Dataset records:
• • • •

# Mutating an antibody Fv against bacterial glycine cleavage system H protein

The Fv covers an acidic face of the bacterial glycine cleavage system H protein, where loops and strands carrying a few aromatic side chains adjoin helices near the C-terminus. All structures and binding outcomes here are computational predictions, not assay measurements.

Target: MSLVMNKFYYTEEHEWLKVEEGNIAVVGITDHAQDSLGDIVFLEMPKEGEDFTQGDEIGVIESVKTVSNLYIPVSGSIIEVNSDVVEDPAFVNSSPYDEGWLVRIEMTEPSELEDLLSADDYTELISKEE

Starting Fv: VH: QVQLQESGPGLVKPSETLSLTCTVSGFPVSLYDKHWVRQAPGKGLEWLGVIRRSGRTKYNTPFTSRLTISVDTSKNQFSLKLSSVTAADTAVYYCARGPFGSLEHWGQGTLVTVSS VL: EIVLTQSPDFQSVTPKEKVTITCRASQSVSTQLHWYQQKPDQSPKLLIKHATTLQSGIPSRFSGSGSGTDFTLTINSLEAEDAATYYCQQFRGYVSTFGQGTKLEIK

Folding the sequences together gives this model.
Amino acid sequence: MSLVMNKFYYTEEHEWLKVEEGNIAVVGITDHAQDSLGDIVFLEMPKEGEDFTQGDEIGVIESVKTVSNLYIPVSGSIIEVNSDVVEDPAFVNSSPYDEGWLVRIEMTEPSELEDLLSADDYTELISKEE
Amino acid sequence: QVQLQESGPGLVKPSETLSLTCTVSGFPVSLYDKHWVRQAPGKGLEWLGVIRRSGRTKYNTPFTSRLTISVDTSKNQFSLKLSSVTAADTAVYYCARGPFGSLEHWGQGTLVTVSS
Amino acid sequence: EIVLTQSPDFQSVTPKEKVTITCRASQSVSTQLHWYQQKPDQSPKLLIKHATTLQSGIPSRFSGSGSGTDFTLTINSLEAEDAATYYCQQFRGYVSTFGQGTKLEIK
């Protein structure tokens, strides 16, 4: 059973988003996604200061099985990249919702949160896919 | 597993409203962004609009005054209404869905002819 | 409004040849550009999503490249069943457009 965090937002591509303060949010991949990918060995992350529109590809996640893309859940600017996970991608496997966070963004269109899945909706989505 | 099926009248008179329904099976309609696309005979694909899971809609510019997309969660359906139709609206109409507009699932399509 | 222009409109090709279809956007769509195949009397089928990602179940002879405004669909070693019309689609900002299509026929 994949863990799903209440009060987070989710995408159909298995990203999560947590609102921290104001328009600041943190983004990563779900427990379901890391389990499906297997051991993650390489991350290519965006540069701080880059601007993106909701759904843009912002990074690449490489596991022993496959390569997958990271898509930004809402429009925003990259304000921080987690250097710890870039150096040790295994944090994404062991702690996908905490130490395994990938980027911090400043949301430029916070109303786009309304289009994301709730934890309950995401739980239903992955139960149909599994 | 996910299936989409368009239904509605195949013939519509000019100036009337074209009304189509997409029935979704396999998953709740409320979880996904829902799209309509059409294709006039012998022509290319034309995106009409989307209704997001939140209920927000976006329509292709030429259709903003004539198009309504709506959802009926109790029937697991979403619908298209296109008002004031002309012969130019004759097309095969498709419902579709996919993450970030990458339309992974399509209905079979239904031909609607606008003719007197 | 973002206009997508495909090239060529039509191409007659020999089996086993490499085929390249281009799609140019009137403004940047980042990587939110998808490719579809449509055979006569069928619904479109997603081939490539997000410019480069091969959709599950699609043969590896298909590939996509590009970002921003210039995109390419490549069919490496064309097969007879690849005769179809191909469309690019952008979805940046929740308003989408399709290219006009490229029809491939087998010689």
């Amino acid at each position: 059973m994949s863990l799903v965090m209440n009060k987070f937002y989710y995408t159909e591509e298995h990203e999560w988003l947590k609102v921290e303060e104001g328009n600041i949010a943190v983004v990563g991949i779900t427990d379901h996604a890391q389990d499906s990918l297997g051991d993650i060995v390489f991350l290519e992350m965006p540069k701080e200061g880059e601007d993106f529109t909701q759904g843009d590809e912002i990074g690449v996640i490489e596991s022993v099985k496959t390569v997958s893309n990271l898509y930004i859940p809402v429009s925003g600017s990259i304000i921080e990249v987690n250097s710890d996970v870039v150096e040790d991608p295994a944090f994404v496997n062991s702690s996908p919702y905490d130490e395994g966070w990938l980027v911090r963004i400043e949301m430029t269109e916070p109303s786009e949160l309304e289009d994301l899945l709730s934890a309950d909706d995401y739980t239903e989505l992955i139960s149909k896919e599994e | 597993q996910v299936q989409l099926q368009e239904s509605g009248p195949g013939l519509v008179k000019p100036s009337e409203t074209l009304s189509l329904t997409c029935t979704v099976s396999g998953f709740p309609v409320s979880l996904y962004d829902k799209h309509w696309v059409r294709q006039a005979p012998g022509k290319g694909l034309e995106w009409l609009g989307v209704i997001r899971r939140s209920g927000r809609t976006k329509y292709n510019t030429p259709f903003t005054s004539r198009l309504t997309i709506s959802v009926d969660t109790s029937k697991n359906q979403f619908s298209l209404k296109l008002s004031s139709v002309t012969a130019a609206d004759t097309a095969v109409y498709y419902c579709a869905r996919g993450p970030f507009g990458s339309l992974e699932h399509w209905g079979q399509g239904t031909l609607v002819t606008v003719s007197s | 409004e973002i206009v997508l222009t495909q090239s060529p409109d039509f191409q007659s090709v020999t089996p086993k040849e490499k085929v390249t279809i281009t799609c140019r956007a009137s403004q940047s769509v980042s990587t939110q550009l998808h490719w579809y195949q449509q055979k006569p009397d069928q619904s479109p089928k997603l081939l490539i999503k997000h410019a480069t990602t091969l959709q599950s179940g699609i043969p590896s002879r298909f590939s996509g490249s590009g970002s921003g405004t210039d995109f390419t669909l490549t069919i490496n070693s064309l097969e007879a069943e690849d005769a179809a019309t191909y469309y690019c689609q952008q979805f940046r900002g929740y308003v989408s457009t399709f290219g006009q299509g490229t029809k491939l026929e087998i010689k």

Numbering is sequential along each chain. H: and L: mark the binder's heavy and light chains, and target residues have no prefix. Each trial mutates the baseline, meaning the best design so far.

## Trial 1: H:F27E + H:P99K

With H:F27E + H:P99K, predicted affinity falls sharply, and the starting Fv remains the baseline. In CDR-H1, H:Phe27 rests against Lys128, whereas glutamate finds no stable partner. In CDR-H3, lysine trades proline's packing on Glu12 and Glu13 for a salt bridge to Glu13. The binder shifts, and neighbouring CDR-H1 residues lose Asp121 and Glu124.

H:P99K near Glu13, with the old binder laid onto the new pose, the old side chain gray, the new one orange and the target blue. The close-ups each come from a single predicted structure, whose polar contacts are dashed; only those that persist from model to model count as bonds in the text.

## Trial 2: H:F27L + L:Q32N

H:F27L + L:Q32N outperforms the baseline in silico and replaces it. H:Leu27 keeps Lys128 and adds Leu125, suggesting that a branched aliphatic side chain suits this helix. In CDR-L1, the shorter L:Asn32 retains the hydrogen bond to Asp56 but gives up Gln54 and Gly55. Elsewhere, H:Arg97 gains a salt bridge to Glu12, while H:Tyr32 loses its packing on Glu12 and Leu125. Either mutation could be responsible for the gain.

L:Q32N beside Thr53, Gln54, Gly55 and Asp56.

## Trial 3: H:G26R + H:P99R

• • • •

What to do: Every entry above should be written out again, precisely.

Final answer:
# Mutating an antibody Fv against bacterial glycine cleavage system H protein

The Fv covers an acidic face of the bacterial glycine cleavage system H protein, where loops and strands carrying a few aromatic side chains adjoin helices near the C-terminus. All structures and binding outcomes here are computational predictions, not assay measurements.

Target: MSLVMNKFYYTEEHEWLKVEEGNIAVVGITDHAQDSLGDIVFLEMPKEGEDFTQGDEIGVIESVKTVSNLYIPVSGSIIEVNSDVVEDPAFVNSSPYDEGWLVRIEMTEPSELEDLLSADDYTELISKEE

Starting Fv: VH: QVQLQESGPGLVKPSETLSLTCTVSGFPVSLYDKHWVRQAPGKGLEWLGVIRRSGRTKYNTPFTSRLTISVDTSKNQFSLKLSSVTAADTAVYYCARGPFGSLEHWGQGTLVTVSS VL: EIVLTQSPDFQSVTPKEKVTITCRASQSVSTQLHWYQQKPDQSPKLLIKHATTLQSGIPSRFSGSGSGTDFTLTINSLEAEDAATYYCQQFRGYVSTFGQGTKLEIK

Folding the sequences together gives this model.
Amino acid sequence: MSLVMNKFYYTEEHEWLKVEEGNIAVVGITDHAQDSLGDIVFLEMPKEGEDFTQGDEIGVIESVKTVSNLYIPVSGSIIEVNSDVVEDPAFVNSSPYDEGWLVRIEMTEPSELEDLLSADDYTELISKEE
Amino acid sequence: QVQLQESGPGLVKPSETLSLTCTVSGFPVSLYDKHWVRQAPGKGLEWLGVIRRSGRTKYNTPFTSRLTISVDTSKNQFSLKLSSVTAADTAVYYCARGPFGSLEHWGQGTLVTVSS
Amino acid sequence: EIVLTQSPDFQSVTPKEKVTITCRASQSVSTQLHWYQQKPDQSPKLLIKHATTLQSGIPSRFSGSGSGTDFTLTINSLEAEDAATYYCQQFRGYVSTFGQGTKLEIK
């Protein structure tokens, strides 16, 4: 059973988003996604200061099985990249919702949160896919 | 597993409203962004609009005054209404869905002819 | 409004040849550009999503490249069943457009 965090937002591509303060949010991949990918060995992350529109590809996640893309859940600017996970991608496997966070963004269109899945909706989505 | 099926009248008179329904099976309609696309005979694909899971809609510019997309969660359906139709609206109409507009699932399509 | 222009409109090709279809956007769509195949009397089928990602179940002879405004669909070693019309689609900002299509026929 994949863990799903209440009060987070989710995408159909298995990203999560947590609102921290104001328009600041943190983004990563779900427990379901890391389990499906297997051991993650390489991350290519965006540069701080880059601007993106909701759904843009912002990074690449490489596991022993496959390569997958990271898509930004809402429009925003990259304000921080987690250097710890870039150096040790295994944090994404062991702690996908905490130490395994990938980027911090400043949301430029916070109303786009309304289009994301709730934890309950995401739980239903992955139960149909599994 | 996910299936989409368009239904509605195949013939519509000019100036009337074209009304189509997409029935979704396999998953709740409320979880996904829902799209309509059409294709006039012998022509290319034309995106009409989307209704997001939140209920927000976006329509292709030429259709903003004539198009309504709506959802009926109790029937697991979403619908298209296109008002004031002309012969130019004759097309095969498709419902579709996919993450970030990458339309992974399509209905079979239904031909609607606008003719007197 | 973002206009997508495909090239060529039509191409007659020999089996086993490499085929390249281009799609140019009137403004940047980042990587939110998808490719579809449509055979006569069928619904479109997603081939490539997000410019480069091969959709599950699609043969590896298909590939996509590009970002921003210039995109390419490549069919490496064309097969007879690849005769179809191909469309690019952008979805940046929740308003989408399709290219006009490229029809491939087998010689």
């Amino acid at each position: 059973m994949s863990l799903v965090m209440n009060k987070f937002y989710y995408t159909e591509e298995h990203e999560w988003l947590k609102v921290e303060e104001g328009n600041i949010a943190v983004v990563g991949i779900t427990d379901h996604a890391q389990d499906s990918l297997g051991d993650i060995v390489f991350l290519e992350m965006p540069k701080e200061g880059e601007d993106f529109t909701q759904g843009d590809e912002i990074g690449v996640i490489e596991s022993v099985k496959t390569v997958s893309n990271l898509y930004i859940p809402v429009s925003g600017s990259i304000i921080e990249v987690n250097s710890d996970v870039v150096e040790d991608p295994a944090f994404v496997n062991s702690s996908p919702y905490d130490e395994g966070w990938l980027v911090r963004i400043e949301m430029t269109e916070p109303s786009e949160l309304e289009d994301l899945l709730s934890a309950d909706d995401y739980t239903e989505l992955i139960s149909k896919e599994e | 597993q996910v299936q989409l099926q368009e239904s509605g009248p195949g013939l519509v008179k000019p100036s009337e409203t074209l009304s189509l329904t997409c029935t979704v099976s396999g998953f709740p309609v409320s979880l996904y962004d829902k799209h309509w696309v059409r294709q006039a005979p012998g022509k290319g694909l034309e995106w009409l609009g989307v209704i997001r899971r939140s209920g927000r809609t976006k329509y292709n510019t030429p259709f903003t005054s004539r198009l309504t997309i709506s959802v009926d969660t109790s029937k697991n359906q979403f619908s298209l209404k296109l008002s004031s139709v002309t012969a130019a609206d004759t097309a095969v109409y498709y419902c579709a869905r996919g993450p970030f507009g990458s339309l992974e699932h399509w209905g079979q399509g239904t031909l609607v002819t606008v003719s007197s | 409004e973002i206009v997508l222009t495909q090239s060529p409109d039509f191409q007659s090709v020999t089996p086993k040849e490499k085929v390249t279809i281009t799609c140019r956007a009137s403004q940047s769509v980042s990587t939110q550009l998808h490719w579809y195949q449509q055979k006569p009397d069928q619904s479109p089928k997603l081939l490539i999503k997000h410019a480069t990602t091969l959709q599950s179940g699609i043969p590896s002879r298909f590939s996509g490249s590009g970002s921003g405004t210039d995109f390419t669909l490549t069919i490496n070693s064309l097969e007879a069943e690849d005769a179809a019309t191909y469309y690019c689609q952008q979805f940046r900002g929740y308003v989408s457009t399709f290219g006009q299509g490229t029809k491939l026929e087998i010689k």

Numbering is sequential along each chain. H: and L: mark the binder's heavy and light chains, and target residues have no prefix. Each trial mutates the baseline, meaning the best design so far.

## Trial 1: H:F27E + H:P99K

With H:F27E + H:P99K, predicted affinity falls sharply, and the starting Fv remains the baseline. In CDR-H1, H:Phe27 rests against Lys128, whereas glutamate finds no stable partner. In CDR-H3, lysine trades proline's packing on Glu12 and Glu13 for a salt bridge to Glu13. The binder shifts, and neighbouring CDR-H1 residues lose Asp121 and Glu124.

H:P99K near Glu13, with the old binder laid onto the new pose, the old side chain gray, the new one orange and the target blue. The close-ups each come from a single predicted structure, whose polar contacts are dashed; only those that persist from model to model count as bonds in the text.

## Trial 2: H:F27L + L:Q32N

H:F27L + L:Q32N outperforms the baseline in silico and replaces it. H:Leu27 keeps Lys128 and adds Leu125, suggesting that a branched aliphatic side chain suits this helix. In CDR-L1, the shorter L:Asn32 retains the hydrogen bond to Asp56 but gives up Gln54 and Gly55. Elsewhere, H:Arg97 gains a salt bridge to Glu12, while H:Tyr32 loses its packing on Glu12 and Leu125. Either mutation could be responsible for the gain.

L:Q32N beside Thr53, Gln54, Gly55 and Asp56.

## Trial 3: H:G26R + H:P99R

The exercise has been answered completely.